第十二章、吃著碗裏看著鍋裏

娼妓業也就在這種有利形勢下得以產生並且發展。最早進入上海開業的妓女有兩種,一種是蘇州妓女,她們是善於彈唱說書的藝妓;還有一種是民間戲班中的坤伶,她是由原來的賣唱藝人逐漸轉化成公開或半公開的妓女的。但上海在清朝道光以前,妓女往往標謗“賣藝不賣**”,妓院稱為“書寓”。

鴉片戰爭前後,因增加兵防,妓院遷進租界,由於租界完全受西方資本主義影響,市麵“繁華”,加之租界基本上不製約妓院活動,隻要妓院向租界工部局領取執照,按時交納營業稅,即可公開掛牌營業。這時,上海妓女的賣**公開化。

舊上海的娼妓主要來源於江蘇、浙江、廣東三省,其中江蘇約占90%,浙江約占6%,廣東約占4%,另外還有少數其他地區來滬的妓女和外國妓女。妓院開設較集中的場所,最早在東門一帶,清道光後,遷人西門附近,到清末,主要在寶善街一帶。

民國時期,妓院或妓女集中的地區有好幾處,如閘北的天道庵路一帶,十六鋪的橫馬路一帶,以及虹口、八仙橋、北四川路等地。

這些娼妓原本多是些良家女子,她們之所以墮落風塵,淪為妓女,有多種多樣的原因,但主要原因還是因為生活所迫,不得已賣身還債以及被拐騙引誘。一旦落入陷阱,就一輩子受流氓、老鴇、龜奴的鉗製,永遠無法跳出火坑。
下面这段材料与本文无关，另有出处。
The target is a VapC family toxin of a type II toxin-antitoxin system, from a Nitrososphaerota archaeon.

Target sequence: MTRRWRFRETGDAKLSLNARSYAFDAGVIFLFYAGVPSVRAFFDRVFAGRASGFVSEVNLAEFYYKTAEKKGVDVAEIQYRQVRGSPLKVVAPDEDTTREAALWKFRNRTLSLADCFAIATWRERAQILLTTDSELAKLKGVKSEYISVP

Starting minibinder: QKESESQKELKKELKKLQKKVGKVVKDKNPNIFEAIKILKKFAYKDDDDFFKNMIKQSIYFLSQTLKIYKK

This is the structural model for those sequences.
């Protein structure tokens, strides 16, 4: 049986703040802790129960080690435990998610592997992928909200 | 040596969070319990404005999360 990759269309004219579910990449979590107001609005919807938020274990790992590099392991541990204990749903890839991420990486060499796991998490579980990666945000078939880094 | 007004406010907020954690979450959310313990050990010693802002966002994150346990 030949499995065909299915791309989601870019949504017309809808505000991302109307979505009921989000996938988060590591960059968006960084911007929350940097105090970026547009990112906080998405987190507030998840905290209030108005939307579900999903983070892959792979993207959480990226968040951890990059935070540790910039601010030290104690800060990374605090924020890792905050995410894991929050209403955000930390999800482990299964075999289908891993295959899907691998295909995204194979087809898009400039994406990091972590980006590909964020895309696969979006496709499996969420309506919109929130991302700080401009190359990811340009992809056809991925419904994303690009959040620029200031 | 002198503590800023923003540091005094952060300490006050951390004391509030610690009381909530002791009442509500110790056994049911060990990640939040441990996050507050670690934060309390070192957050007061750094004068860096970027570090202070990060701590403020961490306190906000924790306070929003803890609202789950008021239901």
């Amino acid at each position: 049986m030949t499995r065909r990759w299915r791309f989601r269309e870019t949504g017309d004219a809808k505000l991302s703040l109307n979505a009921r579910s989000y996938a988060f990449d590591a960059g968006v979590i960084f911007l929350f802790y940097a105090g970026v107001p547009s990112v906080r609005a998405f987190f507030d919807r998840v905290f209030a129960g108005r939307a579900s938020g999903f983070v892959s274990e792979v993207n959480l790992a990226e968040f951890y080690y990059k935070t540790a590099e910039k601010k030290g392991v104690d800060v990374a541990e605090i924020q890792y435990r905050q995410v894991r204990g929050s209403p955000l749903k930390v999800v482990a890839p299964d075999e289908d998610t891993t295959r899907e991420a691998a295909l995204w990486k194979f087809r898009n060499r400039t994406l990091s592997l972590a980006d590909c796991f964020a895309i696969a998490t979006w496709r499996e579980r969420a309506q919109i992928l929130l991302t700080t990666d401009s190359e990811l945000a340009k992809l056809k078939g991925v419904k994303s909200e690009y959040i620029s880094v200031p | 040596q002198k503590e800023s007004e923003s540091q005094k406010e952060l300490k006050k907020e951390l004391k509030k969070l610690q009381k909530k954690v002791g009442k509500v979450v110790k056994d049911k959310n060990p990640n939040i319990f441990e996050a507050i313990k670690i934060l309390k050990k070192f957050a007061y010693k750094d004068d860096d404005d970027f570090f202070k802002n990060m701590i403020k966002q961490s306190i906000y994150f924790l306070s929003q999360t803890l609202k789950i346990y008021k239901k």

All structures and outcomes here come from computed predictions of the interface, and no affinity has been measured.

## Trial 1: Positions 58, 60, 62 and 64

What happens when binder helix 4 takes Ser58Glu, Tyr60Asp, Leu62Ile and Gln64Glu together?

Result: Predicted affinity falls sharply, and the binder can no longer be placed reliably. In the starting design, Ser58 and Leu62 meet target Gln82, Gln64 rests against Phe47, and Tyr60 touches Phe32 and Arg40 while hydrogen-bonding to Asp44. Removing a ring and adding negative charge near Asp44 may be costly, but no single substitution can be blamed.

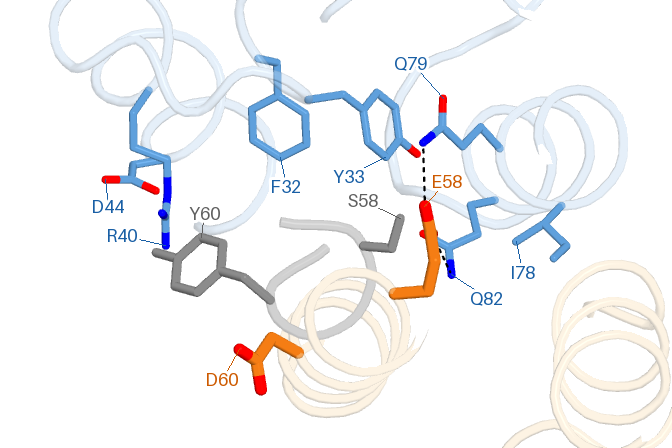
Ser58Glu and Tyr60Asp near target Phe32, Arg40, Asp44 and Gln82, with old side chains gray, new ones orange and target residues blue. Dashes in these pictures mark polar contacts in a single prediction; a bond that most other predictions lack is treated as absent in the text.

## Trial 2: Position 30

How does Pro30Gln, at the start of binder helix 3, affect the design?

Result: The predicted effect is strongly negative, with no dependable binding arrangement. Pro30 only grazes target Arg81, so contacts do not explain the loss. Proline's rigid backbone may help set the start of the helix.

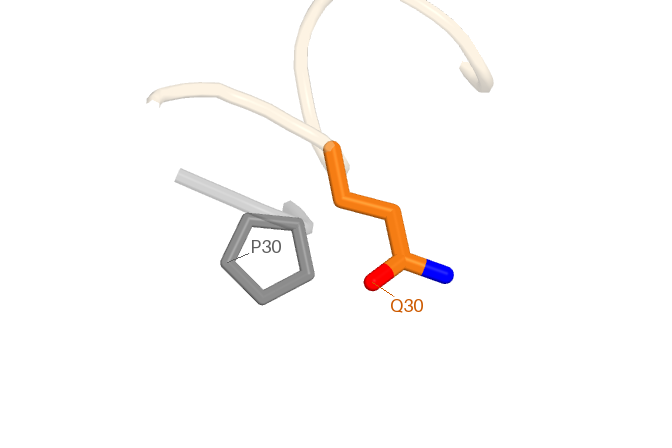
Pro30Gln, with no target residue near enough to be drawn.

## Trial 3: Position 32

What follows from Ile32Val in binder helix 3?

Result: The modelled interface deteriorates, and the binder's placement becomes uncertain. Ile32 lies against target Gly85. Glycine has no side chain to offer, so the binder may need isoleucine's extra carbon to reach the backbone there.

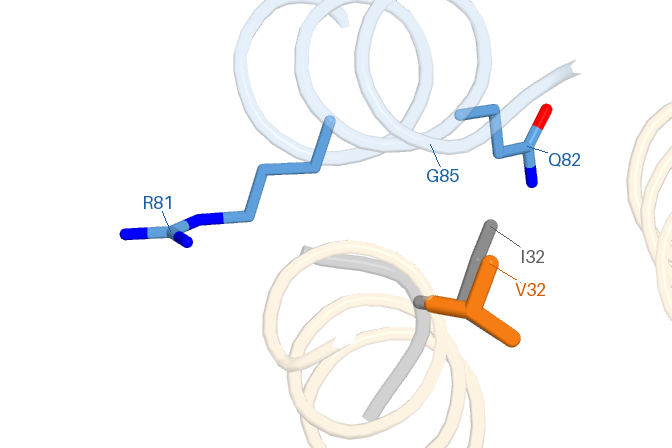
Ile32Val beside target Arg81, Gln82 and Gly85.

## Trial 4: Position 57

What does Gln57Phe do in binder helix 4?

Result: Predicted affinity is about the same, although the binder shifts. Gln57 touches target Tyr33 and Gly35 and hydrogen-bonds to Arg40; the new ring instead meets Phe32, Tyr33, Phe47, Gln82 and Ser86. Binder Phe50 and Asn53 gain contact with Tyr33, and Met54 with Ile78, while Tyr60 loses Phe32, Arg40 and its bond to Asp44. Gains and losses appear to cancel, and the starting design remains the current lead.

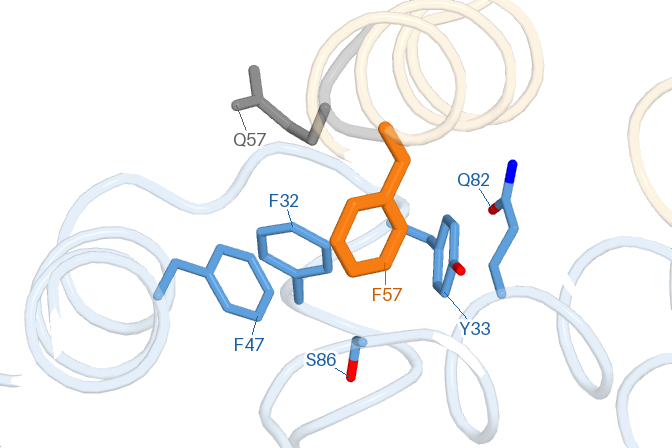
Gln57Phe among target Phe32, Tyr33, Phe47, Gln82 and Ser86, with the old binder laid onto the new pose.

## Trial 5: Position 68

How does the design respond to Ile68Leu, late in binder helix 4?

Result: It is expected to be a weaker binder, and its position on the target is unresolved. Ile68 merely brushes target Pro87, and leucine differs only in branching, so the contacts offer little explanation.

民國初年的一天,在上海南京路大廣裏生生美術公司樓上一間破舊的小亭子間裏,一個老婦縮身病榻,淒涼而死。死後,竟沒有人來替她收屍,誰會知道,這個枯度如柴的老婦,就是1897年被上海的《遊戲報》評為滬上四大姿色超群的妓女之一——“林黛玉”。

從“林黛玉”之死,足見舊上海娼妓的命運多麽悲慘!

舊上海的妓院和娼妓也是有等級的,主要有以下幾類——

1、書寓:妓女被稱為“先生”,她們以陪酒彈唱為主,用豔色招來客人,一般不賣身。

2、長三:低“書寓”一等。妓女被稱為“倌人”,也有稱“先生”的,這裏的妓女賣唱也賣身。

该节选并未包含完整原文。